Collect from the data below each line with "heavy".

┏━━

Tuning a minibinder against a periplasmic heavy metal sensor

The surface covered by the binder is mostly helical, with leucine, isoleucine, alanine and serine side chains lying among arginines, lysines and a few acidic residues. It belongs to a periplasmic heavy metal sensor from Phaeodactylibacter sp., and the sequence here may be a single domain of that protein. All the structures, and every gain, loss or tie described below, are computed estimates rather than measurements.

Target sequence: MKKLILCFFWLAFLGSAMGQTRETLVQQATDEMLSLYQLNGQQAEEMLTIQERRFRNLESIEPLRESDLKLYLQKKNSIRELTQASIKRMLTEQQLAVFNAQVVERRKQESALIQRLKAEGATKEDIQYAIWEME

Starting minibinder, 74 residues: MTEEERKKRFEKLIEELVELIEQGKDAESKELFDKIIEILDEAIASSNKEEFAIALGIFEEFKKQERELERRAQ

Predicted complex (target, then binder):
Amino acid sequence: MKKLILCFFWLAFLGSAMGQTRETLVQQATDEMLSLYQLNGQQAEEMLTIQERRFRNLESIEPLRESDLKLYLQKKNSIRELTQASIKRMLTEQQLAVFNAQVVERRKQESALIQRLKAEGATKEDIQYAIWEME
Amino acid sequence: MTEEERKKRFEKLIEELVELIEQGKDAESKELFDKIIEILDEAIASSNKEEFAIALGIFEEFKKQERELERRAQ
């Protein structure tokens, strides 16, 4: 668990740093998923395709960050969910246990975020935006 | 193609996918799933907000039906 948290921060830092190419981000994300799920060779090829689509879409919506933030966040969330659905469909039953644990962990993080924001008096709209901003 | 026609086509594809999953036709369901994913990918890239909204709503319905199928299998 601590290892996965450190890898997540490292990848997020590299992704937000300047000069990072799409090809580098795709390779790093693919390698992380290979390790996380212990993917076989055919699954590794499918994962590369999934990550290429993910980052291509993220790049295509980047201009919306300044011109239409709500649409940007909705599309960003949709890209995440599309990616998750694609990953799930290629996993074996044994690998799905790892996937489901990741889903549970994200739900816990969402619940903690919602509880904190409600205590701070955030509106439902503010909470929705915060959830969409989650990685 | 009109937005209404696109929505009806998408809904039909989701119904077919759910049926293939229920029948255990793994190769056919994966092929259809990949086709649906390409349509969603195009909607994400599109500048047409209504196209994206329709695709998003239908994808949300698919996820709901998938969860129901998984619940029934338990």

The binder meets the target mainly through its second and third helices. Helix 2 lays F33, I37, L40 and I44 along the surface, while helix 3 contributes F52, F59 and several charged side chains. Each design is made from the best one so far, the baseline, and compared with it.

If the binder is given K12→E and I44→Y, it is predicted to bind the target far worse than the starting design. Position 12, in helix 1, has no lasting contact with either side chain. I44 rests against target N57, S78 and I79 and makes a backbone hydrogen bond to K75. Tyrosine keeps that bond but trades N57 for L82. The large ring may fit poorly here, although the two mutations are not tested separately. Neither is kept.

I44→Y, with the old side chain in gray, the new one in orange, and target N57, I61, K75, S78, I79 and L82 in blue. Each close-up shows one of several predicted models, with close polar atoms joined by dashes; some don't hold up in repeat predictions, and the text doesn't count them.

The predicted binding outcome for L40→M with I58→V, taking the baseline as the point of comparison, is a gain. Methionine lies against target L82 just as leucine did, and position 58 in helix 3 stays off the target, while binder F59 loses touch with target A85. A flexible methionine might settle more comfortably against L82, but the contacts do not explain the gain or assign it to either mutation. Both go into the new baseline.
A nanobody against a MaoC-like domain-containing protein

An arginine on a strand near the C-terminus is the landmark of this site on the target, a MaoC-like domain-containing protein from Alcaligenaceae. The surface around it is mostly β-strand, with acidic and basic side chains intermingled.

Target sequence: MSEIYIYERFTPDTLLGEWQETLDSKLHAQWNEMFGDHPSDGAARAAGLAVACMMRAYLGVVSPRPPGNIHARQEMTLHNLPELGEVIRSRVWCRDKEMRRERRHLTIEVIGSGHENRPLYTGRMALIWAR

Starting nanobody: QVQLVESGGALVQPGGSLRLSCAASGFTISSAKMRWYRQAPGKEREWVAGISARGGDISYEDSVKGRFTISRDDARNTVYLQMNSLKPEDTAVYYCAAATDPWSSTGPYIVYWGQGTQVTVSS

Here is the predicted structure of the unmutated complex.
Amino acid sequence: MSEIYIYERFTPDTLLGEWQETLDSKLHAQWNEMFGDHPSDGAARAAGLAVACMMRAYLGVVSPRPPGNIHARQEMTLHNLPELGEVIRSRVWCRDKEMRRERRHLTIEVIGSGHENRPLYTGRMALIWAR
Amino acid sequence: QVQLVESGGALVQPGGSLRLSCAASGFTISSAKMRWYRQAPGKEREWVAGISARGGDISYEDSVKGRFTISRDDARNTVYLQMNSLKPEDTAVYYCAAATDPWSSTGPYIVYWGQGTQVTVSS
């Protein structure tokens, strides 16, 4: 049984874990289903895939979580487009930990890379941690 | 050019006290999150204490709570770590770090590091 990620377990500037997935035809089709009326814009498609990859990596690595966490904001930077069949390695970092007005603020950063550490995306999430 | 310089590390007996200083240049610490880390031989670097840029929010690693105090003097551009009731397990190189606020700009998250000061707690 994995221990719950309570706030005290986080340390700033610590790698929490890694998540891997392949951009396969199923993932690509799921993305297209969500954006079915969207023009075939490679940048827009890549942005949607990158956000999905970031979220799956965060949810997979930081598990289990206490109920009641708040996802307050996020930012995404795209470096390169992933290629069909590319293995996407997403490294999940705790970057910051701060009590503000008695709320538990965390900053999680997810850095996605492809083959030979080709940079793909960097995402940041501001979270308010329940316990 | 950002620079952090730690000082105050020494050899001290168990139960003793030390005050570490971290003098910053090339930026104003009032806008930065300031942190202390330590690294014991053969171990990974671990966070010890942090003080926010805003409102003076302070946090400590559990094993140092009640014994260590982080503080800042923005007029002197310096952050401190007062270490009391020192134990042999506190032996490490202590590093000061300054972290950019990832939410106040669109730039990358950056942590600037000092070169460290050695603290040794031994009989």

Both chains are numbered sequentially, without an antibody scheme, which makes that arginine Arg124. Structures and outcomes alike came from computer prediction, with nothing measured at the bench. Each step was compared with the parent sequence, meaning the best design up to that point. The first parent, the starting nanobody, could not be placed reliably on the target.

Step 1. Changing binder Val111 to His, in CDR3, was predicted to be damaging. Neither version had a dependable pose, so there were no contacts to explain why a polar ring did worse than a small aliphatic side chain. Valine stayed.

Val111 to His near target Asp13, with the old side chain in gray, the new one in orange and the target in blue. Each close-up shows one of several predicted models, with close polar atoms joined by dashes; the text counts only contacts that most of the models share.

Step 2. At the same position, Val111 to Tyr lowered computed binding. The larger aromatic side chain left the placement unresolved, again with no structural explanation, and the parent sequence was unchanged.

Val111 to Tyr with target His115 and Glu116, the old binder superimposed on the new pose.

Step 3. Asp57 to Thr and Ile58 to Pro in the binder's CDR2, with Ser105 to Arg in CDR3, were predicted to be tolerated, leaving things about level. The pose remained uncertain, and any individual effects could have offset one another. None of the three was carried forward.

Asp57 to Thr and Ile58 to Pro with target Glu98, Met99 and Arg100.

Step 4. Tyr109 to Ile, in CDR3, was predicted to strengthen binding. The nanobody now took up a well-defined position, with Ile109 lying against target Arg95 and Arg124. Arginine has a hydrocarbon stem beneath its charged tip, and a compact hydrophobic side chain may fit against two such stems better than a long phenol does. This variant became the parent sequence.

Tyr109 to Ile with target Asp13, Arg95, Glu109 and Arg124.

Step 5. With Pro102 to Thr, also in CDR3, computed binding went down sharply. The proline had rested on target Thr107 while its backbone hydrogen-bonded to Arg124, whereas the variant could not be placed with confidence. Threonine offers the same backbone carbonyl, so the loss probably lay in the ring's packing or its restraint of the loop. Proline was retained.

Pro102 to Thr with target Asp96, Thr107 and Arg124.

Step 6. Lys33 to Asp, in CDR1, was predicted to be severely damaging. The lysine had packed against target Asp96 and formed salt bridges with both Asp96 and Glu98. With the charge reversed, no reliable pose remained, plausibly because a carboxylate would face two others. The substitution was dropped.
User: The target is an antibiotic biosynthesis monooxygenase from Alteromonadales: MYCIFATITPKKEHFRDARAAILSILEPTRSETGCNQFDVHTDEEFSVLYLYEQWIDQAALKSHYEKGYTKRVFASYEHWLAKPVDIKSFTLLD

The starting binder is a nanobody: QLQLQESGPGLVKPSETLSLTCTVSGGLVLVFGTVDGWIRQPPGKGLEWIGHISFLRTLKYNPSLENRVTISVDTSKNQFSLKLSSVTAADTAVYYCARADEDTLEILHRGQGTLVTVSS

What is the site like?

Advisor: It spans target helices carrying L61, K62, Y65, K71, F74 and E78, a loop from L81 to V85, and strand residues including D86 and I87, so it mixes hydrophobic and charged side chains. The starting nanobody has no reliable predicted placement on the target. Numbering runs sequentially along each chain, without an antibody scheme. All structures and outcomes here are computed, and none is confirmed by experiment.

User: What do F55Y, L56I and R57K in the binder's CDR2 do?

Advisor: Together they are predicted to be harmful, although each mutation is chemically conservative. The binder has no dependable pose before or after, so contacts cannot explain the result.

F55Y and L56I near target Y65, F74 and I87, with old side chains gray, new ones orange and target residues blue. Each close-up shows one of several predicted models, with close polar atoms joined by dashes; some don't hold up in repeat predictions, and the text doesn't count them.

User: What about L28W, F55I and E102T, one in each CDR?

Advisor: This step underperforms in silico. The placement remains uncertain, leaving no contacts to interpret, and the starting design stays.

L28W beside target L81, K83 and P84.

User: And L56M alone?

┗━━

_ANSWER SECTION:_
Tuning a minibinder against a periplasmic heavy metal sensor
The surface covered by the binder is mostly helical, with leucine, isoleucine, alanine and serine side chains lying among arginines, lysines and a few acidic residues. It belongs to a periplasmic heavy metal sensor from Phaeodactylibacter sp., and the sequence here may be a single domain of that protein. All the structures, and every gain, loss or tie described below, are computed estimates rather than measurements.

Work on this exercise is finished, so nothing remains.